[Collected data entries]

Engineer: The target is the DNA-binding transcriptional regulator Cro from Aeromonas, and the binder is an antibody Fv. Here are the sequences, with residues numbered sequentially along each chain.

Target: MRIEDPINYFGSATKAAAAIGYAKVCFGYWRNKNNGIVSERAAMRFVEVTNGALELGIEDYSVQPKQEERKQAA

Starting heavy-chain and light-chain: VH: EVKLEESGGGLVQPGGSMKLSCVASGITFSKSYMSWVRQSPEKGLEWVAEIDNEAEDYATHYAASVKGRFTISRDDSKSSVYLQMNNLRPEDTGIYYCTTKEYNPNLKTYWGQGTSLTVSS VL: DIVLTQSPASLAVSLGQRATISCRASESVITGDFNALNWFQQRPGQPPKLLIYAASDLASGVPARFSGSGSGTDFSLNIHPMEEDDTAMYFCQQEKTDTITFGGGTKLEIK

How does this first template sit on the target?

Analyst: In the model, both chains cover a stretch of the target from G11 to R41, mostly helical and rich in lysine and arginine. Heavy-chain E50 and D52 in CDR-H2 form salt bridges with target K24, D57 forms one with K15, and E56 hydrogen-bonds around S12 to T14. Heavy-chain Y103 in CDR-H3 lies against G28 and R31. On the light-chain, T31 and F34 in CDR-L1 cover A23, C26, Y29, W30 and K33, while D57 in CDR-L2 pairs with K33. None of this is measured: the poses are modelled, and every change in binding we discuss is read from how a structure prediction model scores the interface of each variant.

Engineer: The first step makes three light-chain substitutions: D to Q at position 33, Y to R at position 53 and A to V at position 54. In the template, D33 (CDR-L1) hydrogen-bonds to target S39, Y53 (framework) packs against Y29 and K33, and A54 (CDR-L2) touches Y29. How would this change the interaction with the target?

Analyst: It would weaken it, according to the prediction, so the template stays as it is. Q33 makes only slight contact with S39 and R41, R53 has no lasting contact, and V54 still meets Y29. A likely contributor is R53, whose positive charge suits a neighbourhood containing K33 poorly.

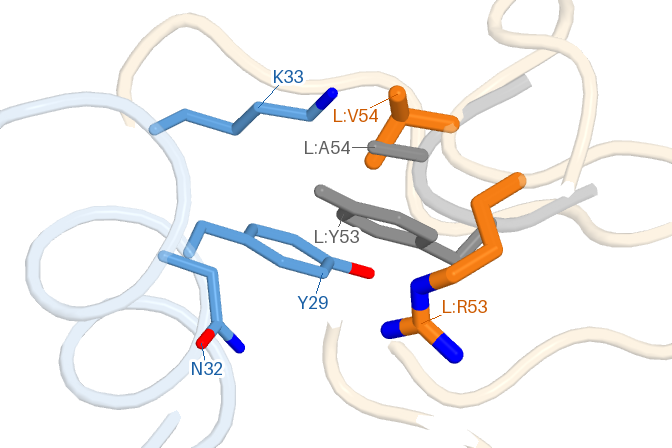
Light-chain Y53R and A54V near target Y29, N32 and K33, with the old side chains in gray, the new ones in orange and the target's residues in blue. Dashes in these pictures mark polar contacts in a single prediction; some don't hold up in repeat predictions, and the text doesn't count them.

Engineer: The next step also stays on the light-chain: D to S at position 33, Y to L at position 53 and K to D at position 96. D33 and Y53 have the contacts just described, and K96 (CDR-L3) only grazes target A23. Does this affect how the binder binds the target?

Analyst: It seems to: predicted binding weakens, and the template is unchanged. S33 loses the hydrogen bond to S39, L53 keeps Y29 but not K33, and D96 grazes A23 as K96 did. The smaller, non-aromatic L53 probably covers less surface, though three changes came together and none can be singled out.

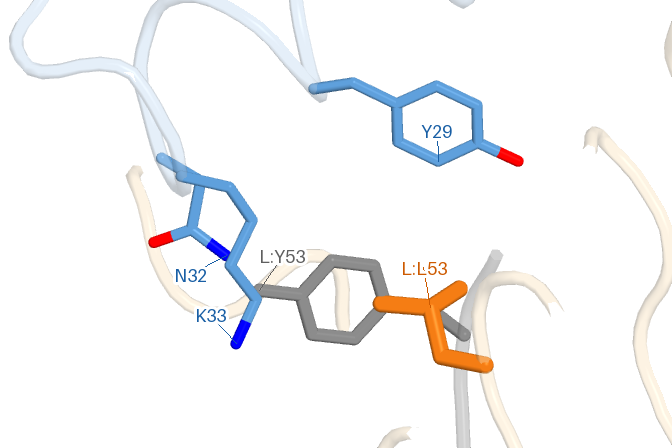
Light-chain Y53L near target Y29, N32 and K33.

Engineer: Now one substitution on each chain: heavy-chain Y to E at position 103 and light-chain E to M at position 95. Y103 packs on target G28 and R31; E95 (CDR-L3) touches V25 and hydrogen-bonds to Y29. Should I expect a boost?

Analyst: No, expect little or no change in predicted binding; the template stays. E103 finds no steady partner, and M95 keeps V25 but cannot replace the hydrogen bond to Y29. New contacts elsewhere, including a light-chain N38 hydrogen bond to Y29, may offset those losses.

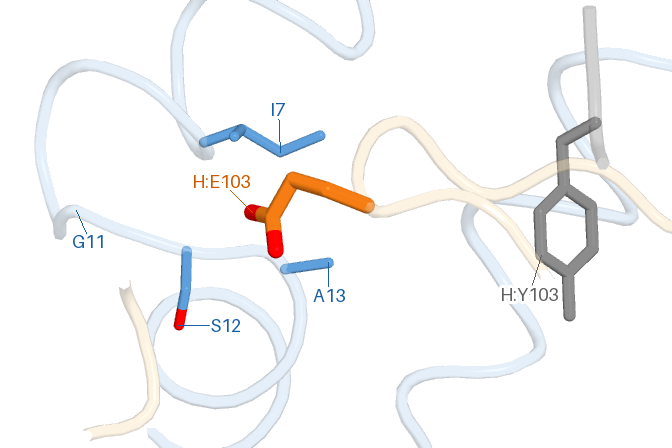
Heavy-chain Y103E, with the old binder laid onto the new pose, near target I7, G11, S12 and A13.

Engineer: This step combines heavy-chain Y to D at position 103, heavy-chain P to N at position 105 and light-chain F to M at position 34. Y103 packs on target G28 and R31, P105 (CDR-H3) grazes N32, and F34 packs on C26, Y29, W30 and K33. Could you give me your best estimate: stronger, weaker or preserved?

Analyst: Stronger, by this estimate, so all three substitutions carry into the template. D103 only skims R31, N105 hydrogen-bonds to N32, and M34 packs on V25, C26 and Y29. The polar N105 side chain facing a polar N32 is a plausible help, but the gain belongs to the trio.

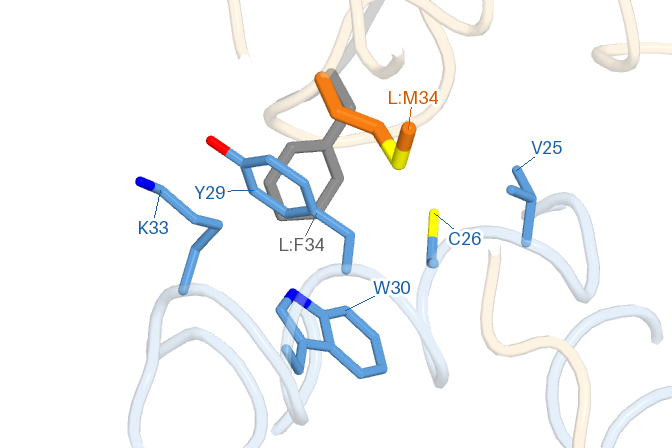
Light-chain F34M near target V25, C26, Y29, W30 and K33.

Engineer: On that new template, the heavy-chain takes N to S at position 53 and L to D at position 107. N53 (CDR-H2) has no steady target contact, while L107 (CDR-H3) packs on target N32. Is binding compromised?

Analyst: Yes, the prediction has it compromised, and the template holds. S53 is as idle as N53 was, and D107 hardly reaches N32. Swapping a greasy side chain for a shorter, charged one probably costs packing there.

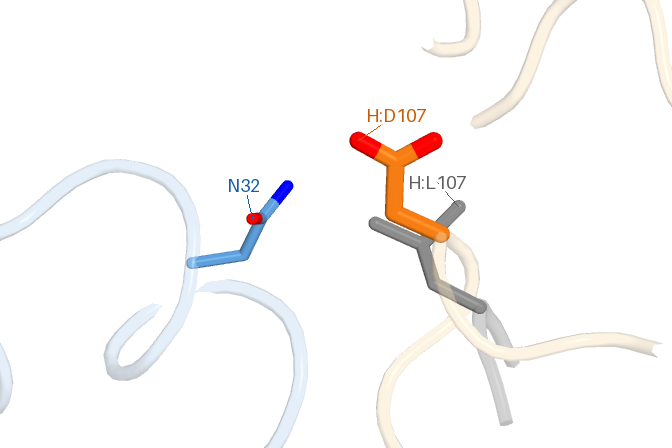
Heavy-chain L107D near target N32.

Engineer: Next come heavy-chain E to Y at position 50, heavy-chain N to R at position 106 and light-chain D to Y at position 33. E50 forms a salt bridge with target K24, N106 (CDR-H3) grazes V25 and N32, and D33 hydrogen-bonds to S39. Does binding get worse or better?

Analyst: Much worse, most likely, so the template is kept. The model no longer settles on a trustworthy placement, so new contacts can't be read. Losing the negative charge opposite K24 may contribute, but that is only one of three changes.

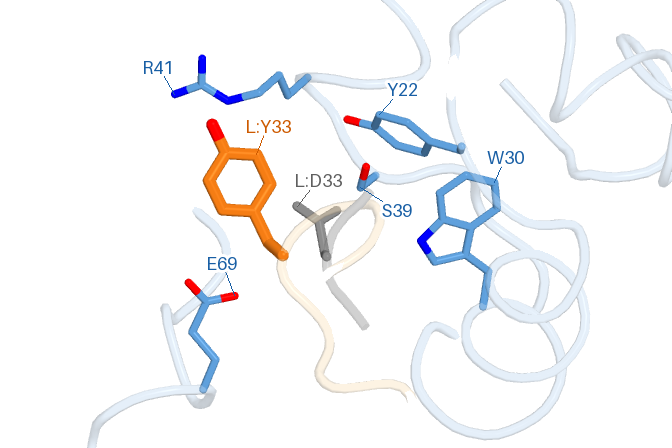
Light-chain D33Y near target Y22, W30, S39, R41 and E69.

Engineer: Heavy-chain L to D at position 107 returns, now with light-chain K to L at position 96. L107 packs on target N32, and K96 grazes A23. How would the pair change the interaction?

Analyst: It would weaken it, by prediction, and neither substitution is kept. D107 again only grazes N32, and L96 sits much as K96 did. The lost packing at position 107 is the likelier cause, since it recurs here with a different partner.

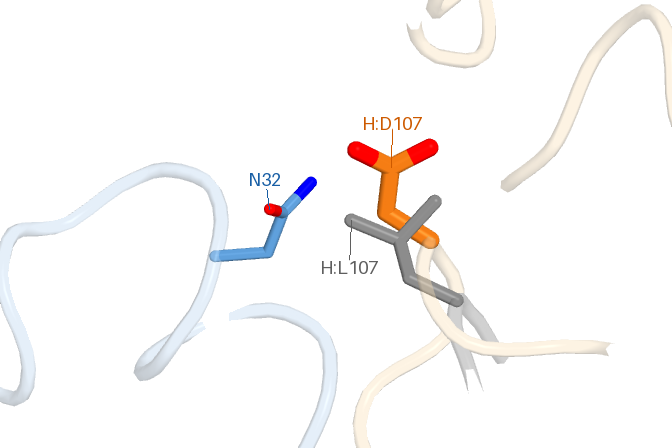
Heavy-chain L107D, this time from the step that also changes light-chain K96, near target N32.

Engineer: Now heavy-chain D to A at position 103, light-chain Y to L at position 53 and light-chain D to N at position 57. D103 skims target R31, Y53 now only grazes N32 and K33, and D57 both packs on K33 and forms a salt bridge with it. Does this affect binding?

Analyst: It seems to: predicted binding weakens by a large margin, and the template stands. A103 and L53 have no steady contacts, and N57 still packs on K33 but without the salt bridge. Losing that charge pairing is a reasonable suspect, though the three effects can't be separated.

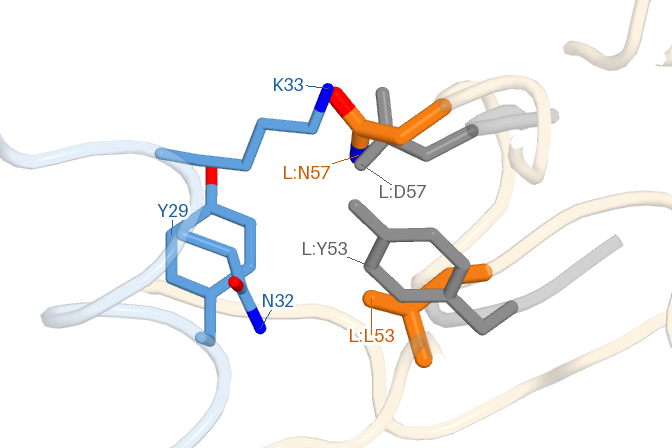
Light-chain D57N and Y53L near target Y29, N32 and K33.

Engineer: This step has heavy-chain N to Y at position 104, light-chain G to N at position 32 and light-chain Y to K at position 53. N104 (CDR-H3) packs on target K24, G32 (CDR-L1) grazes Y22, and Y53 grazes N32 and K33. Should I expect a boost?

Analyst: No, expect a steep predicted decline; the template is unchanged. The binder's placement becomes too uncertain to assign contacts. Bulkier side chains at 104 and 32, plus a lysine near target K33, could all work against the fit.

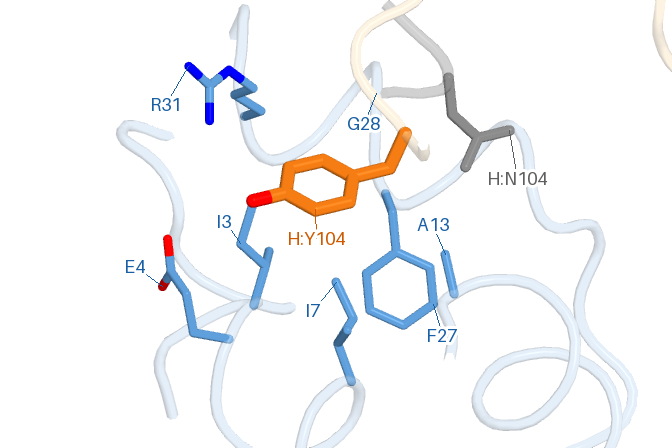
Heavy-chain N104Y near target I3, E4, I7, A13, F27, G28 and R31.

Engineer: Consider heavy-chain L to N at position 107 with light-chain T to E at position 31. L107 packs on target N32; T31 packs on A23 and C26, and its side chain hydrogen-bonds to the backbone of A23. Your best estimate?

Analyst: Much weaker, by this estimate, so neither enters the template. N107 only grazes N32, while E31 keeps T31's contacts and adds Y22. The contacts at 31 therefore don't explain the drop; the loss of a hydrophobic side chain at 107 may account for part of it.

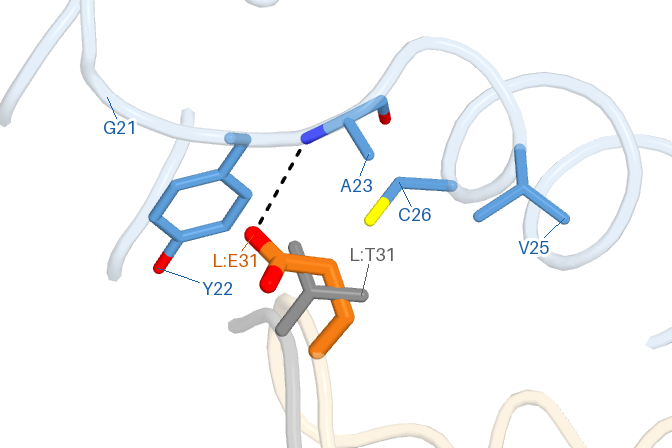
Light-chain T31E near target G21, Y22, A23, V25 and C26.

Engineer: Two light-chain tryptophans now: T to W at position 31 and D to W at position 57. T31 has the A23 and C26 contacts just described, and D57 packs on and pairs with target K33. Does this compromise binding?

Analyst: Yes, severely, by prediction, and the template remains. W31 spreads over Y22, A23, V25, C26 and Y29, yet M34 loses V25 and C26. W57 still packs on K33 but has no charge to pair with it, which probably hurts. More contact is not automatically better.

_What this task involves_
Write down exactly what the lines above say, from the line holding "Light-chain F34M near" through the line holding "Heavy-chain L107D near target N32.", and nothing more. Do not copy the pictures.

_Problem solution_
Light-chain F34M near target V25, C26, Y29, W30 and K33.

Engineer: On that new template, the heavy-chain takes N to S at position 53 and L to D at position 107. N53 (CDR-H2) has no steady target contact, while L107 (CDR-H3) packs on target N32. Is binding compromised?

Analyst: Yes, the prediction has it compromised, and the template holds. S53 is as idle as N53 was, and D107 hardly reaches N32. Swapping a greasy side chain for a shorter, charged one probably costs packing there.

Heavy-chain L107D near target N32.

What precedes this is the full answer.